Тамара вдруг расхохоталась истерично, со слезами на глазах, так что Вероника и Виталий разом замолчали и уставились на нее.
— Мама, прекрати, что с тобой? — испуганно спросила Вероника, забыв на секунду о своем бешенстве.
— Ничего, — выдавила Тамара, вытирая слезы краем рукава. — Просто я поняла, что моя мать, даже мертвая, даже двадцать лет как в могиле, до сих пор управляет нашей жизнью. Стравливает нас, как кукол в театре, и хихикает оттуда, из-под земли, над тем, какие мы все идиоты. Она тебя, Виталик, сделала своим рыцарем и палачом в одном флаконе, а нас с Вероникой заложницами.
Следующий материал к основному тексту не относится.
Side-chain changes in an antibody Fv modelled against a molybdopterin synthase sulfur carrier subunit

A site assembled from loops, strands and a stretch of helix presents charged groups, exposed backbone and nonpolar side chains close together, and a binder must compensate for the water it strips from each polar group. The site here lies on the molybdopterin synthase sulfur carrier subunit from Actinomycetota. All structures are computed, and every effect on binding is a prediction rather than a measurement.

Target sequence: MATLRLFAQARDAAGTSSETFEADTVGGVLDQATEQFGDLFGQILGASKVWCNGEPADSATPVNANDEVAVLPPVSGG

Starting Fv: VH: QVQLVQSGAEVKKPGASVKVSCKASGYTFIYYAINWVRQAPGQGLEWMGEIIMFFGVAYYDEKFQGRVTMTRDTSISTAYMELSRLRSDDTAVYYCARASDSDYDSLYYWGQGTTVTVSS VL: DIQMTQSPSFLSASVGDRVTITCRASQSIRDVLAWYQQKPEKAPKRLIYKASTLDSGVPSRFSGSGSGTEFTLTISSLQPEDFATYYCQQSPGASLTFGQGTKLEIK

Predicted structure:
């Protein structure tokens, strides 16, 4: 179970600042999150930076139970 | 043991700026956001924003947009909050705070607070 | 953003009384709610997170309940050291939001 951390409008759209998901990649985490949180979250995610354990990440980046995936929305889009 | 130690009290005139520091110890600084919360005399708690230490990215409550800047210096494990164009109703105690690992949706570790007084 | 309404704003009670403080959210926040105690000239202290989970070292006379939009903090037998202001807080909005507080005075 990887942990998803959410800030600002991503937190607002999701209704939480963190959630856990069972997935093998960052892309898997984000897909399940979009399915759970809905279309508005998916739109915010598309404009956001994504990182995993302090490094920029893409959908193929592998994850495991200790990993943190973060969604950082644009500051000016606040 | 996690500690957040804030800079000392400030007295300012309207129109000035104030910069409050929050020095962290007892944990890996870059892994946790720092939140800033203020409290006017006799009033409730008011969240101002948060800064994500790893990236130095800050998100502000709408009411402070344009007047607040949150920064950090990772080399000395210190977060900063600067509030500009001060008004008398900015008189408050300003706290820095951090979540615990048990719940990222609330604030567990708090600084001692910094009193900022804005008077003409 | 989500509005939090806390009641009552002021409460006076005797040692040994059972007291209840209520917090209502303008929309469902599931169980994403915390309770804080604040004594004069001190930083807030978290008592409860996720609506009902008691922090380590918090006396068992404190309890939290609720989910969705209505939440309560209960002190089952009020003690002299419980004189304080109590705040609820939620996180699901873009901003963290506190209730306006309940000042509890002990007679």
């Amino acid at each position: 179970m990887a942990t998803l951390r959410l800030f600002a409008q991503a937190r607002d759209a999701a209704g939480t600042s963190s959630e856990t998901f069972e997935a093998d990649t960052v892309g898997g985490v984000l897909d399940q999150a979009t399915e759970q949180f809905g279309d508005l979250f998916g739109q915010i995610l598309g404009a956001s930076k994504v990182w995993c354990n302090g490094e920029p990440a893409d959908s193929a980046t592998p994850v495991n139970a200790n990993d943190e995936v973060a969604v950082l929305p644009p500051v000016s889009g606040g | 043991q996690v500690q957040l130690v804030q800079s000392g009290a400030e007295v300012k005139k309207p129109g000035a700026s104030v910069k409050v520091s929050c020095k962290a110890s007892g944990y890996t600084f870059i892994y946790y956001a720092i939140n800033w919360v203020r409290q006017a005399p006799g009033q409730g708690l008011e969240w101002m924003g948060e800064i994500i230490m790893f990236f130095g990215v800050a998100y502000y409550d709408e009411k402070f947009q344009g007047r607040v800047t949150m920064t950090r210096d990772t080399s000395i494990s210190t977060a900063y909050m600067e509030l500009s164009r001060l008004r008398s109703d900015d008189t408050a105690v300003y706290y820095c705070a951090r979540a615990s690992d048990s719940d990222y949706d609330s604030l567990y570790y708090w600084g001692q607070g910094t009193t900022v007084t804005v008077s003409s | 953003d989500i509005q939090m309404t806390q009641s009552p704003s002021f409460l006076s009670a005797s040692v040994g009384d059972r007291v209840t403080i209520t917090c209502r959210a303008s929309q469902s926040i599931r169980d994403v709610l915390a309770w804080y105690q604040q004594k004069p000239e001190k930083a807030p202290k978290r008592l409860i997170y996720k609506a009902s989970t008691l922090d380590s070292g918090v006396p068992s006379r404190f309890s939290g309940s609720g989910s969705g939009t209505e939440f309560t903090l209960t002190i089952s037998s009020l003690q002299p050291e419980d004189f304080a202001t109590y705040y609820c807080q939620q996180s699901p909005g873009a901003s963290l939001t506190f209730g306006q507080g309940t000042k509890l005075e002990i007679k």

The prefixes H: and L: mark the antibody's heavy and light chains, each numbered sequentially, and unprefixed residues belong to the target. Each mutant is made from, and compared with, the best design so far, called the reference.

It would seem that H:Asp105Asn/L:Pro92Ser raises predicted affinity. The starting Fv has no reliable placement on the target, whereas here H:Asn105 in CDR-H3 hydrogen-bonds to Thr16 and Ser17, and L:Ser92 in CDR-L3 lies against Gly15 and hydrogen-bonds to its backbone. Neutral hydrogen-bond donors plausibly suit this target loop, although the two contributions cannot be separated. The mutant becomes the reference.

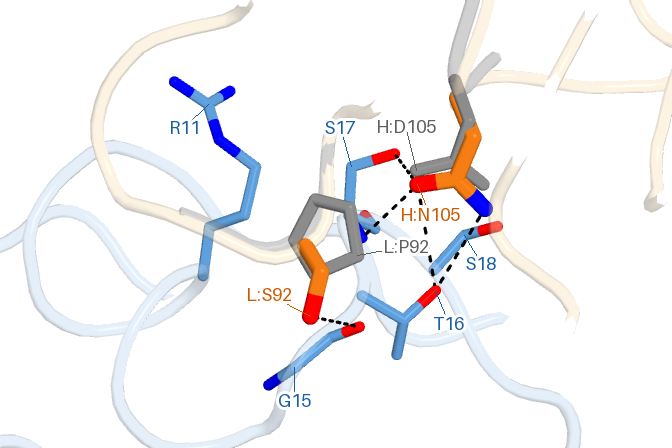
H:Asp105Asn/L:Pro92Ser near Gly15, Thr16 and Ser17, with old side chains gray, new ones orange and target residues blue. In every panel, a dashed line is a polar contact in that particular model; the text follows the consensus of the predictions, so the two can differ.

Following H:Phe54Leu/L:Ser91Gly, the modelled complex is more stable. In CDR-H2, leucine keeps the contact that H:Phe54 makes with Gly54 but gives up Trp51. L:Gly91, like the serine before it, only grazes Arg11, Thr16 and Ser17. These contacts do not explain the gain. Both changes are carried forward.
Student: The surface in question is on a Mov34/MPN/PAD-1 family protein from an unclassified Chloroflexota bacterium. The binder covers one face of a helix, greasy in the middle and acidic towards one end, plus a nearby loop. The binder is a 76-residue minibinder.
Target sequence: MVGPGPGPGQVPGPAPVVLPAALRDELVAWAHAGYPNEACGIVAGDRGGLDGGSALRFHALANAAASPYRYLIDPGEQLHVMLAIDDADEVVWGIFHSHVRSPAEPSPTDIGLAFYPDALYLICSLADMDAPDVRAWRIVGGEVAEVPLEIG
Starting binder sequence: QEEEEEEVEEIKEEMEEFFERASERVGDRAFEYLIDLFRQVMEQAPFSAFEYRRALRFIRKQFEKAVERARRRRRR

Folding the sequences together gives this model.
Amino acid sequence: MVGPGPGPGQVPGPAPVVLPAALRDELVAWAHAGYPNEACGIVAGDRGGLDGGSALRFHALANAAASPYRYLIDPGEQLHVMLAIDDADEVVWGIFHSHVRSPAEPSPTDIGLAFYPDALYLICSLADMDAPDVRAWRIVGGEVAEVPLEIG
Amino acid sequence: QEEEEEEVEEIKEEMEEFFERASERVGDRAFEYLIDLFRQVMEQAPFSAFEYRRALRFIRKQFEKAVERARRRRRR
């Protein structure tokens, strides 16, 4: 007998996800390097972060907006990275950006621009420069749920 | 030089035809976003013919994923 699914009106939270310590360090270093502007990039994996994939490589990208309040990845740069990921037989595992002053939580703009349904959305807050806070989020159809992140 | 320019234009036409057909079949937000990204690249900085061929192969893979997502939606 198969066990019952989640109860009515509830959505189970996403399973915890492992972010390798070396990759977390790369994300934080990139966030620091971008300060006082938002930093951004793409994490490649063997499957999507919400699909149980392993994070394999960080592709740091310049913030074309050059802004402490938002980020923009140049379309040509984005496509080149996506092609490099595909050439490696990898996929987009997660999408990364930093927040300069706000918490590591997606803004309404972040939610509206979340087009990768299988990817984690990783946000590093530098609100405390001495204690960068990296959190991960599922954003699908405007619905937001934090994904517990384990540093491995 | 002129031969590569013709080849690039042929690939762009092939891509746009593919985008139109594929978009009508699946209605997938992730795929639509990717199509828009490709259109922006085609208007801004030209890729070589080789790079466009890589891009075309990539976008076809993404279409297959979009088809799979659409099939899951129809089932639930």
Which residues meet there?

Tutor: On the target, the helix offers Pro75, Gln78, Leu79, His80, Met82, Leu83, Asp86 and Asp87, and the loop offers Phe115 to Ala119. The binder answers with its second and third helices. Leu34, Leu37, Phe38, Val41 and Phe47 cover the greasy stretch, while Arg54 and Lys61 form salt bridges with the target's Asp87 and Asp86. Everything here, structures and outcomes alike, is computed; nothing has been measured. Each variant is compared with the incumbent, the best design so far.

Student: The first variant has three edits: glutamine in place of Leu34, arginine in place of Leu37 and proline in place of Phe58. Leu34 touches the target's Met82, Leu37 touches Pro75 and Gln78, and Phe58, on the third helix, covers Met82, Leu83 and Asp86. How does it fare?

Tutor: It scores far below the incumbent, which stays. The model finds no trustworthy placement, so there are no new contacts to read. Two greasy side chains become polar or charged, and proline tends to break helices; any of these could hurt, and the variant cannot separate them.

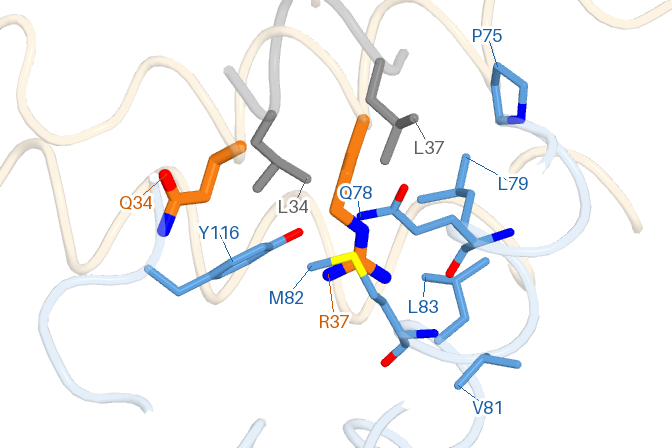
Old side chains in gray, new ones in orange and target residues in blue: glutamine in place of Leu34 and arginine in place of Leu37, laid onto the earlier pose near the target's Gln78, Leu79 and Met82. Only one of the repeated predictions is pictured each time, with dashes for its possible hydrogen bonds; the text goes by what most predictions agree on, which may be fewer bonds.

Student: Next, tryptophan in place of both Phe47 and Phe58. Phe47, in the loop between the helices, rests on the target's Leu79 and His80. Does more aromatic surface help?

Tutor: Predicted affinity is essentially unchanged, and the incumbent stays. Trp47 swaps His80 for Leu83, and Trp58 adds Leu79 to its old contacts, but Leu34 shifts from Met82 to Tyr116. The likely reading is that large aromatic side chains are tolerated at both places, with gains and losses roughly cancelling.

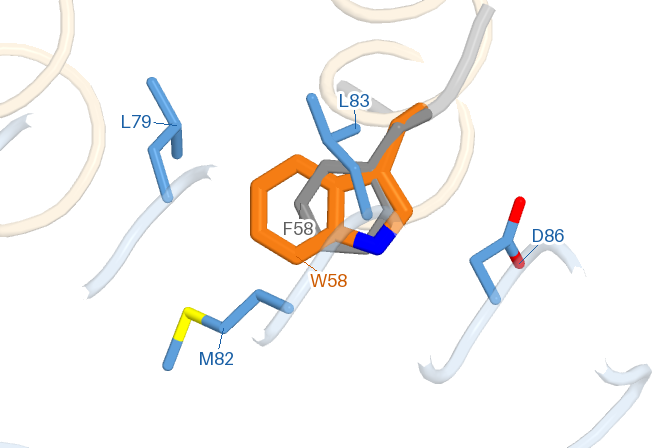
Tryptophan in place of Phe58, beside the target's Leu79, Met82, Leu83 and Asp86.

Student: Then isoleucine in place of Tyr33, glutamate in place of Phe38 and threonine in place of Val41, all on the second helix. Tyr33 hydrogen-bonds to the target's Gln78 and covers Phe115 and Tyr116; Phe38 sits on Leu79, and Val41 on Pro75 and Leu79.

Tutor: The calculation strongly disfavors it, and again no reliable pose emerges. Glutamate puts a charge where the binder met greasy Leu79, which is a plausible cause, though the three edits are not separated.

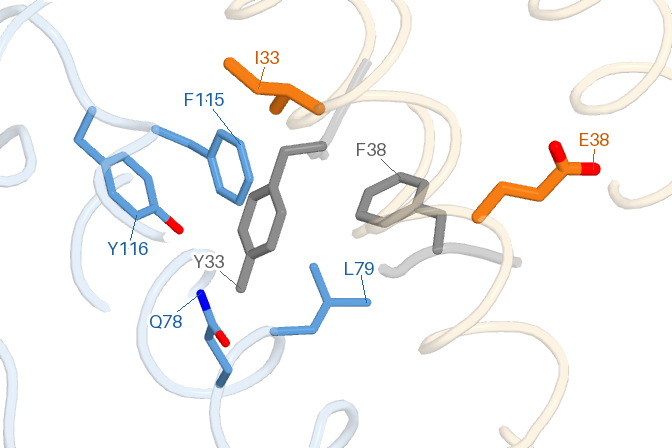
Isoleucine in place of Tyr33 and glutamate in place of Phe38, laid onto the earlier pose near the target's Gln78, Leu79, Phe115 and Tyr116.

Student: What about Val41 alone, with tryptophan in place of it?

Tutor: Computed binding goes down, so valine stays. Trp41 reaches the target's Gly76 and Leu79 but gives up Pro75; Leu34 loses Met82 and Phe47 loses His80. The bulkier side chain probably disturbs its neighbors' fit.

И единственное, что мы можем теперь сделать, — это либо передушить друг друга, либо сесть за стол переговоров и придумать что-то, от чего все мы не сдохнем в нищете и ненависти. Потому что если я еще раз услышу от тебя, — она повернулась к дочери, — про опеку и выселение отца, или от тебя, — кивок в сторону Виталия, — про размен, я просто соберу чемодан, уеду в деревню к тетке, и делайте тут что хотите, хоть подожгите эту чертову двушку!
Виталий и Вероника молчали, глядя на нее с одинаковым выражением растерянности, смешанной с остатками злобы. И в этот момент Тамара вдруг увидела, как сильно похожа дочь на бабушку. Одно лицо, одна упрямая линия подбородка, одни и те же горящие, не желающие уступать ни пяди глаза, будто сама покойная Регина Павловна смотрела на нее, празднуя свою посмертную, самую грандиозную победу.